During the past few years, the majority of manufacturers have migrated their systems to the cloud to increase business agility, access unlimited data and reduce costs. In fact, the manufacturing industry leads all other sectors in cloud adoption. As a result, cloud-based manufacturing systems are becoming the gold standard for building the future smart factory as more manufacturing leaders migrate their operations.
However, modern manufacturers receive massive amounts of data from various sources, including IIoT devices, machines, vendors, customers and supply chains. This vast amount of data stored in the cloud can be overwhelming and challenging to make sense of. As a result, manufacturing firms cannot easily access helpful information from their data to deliver actionable insights.

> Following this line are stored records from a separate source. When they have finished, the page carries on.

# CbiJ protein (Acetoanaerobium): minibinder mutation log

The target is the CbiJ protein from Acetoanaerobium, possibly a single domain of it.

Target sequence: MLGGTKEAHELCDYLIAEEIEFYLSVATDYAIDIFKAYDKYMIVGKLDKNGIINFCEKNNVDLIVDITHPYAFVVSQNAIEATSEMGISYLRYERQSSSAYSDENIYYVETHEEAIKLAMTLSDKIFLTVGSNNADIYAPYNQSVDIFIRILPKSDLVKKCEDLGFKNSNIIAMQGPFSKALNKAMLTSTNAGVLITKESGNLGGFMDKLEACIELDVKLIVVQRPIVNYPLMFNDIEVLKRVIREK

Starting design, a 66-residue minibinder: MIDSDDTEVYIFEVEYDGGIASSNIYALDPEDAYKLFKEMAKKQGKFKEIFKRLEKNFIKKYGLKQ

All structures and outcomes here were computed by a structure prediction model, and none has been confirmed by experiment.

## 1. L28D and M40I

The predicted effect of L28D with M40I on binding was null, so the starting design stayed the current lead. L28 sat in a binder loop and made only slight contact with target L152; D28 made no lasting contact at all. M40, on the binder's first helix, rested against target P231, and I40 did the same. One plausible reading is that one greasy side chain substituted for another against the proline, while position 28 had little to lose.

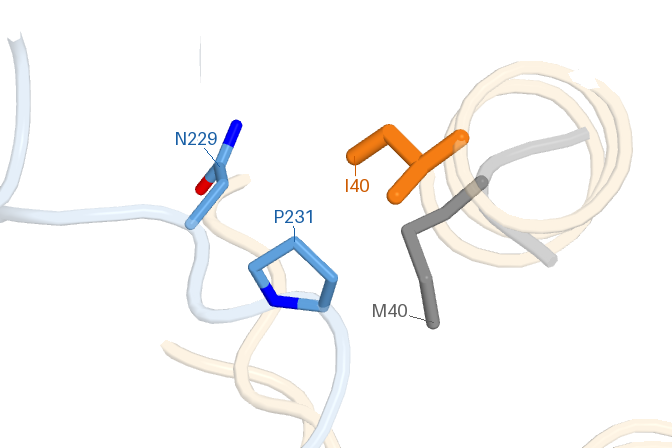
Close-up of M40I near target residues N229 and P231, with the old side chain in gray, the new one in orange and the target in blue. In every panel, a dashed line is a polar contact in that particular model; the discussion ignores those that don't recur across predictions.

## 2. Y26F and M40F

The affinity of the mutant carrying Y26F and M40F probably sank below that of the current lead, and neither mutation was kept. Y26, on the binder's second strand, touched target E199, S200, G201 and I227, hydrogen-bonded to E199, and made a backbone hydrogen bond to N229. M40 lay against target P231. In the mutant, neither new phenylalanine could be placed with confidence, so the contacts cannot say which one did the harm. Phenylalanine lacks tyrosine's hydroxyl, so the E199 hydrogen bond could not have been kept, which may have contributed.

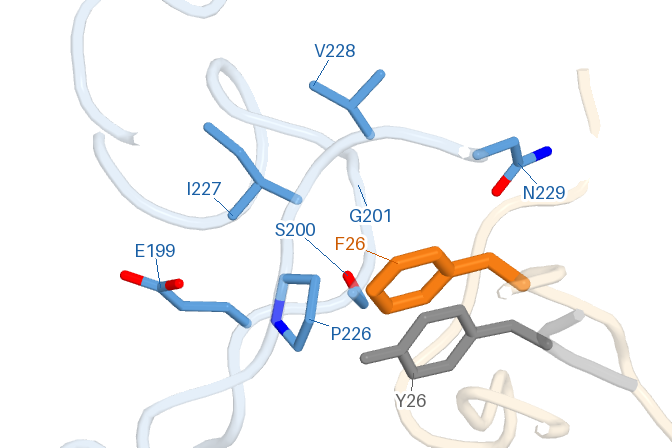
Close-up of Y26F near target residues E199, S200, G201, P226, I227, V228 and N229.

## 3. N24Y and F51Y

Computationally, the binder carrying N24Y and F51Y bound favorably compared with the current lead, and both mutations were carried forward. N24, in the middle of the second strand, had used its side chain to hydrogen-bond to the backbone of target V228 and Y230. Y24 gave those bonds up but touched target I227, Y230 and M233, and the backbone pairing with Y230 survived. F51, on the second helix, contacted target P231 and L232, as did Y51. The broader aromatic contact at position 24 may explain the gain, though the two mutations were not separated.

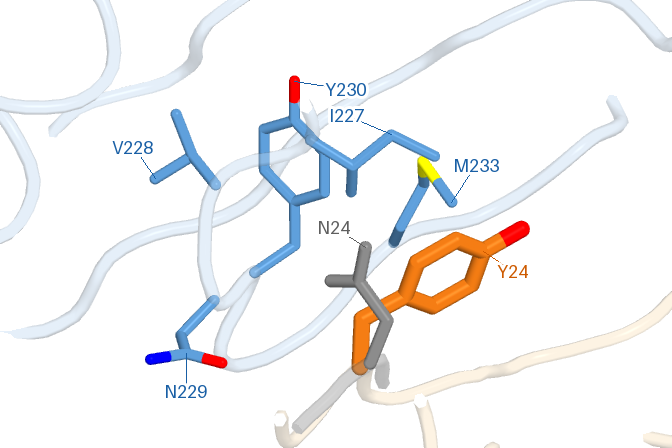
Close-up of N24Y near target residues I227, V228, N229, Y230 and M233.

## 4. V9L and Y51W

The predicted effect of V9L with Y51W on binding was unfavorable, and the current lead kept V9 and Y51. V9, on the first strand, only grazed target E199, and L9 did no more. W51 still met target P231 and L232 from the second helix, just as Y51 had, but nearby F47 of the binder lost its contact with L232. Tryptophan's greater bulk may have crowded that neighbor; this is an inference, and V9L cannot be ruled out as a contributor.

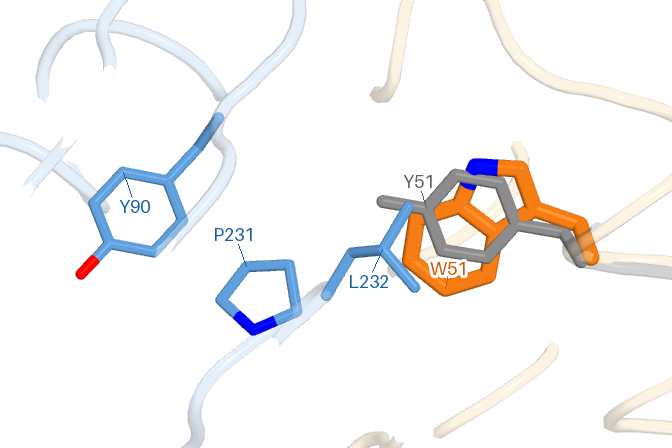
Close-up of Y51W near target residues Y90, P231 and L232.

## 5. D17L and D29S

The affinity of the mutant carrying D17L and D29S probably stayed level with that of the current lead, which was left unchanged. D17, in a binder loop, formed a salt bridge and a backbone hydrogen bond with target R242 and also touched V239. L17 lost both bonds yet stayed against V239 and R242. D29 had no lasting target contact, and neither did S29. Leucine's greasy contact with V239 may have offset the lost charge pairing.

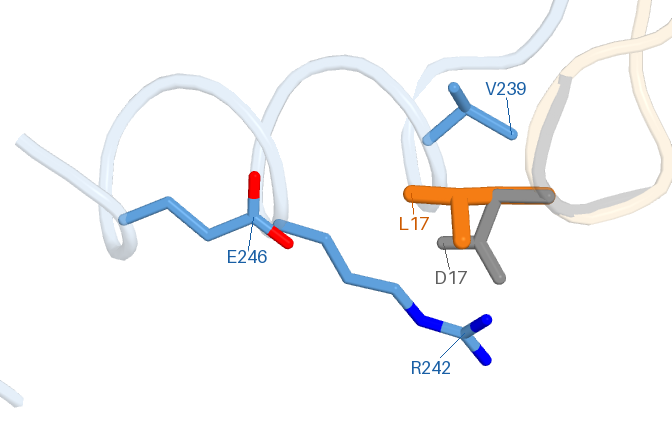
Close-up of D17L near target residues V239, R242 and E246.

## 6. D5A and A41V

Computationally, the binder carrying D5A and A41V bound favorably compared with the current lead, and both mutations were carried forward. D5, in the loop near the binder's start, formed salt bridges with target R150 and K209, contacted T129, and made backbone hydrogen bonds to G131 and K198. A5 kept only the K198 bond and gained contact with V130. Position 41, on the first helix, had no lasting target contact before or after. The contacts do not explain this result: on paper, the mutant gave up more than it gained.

In most organizations, this data is still “raw”—relatively unprocessed information in various forms. Some are collected in real-time, while others are delivered in batches later. Almost none of the collected data is clearly correlated, making it impossible to analyze or identify trends relevant to their operations.
The leading challenge manufacturers face with raw data is understanding how to contextualize it. However, this raw data can be incredibly valuable to businesses if they can mine the critical parts of it. Manufacturers need real-time, cost-effective, actionable insights derived from their data. As a result, there has been a tremendous resurgence in demand for a cloud-based semantic layer to ensure material traceability while improving speed, scale and cost savings in a manufacturing firm.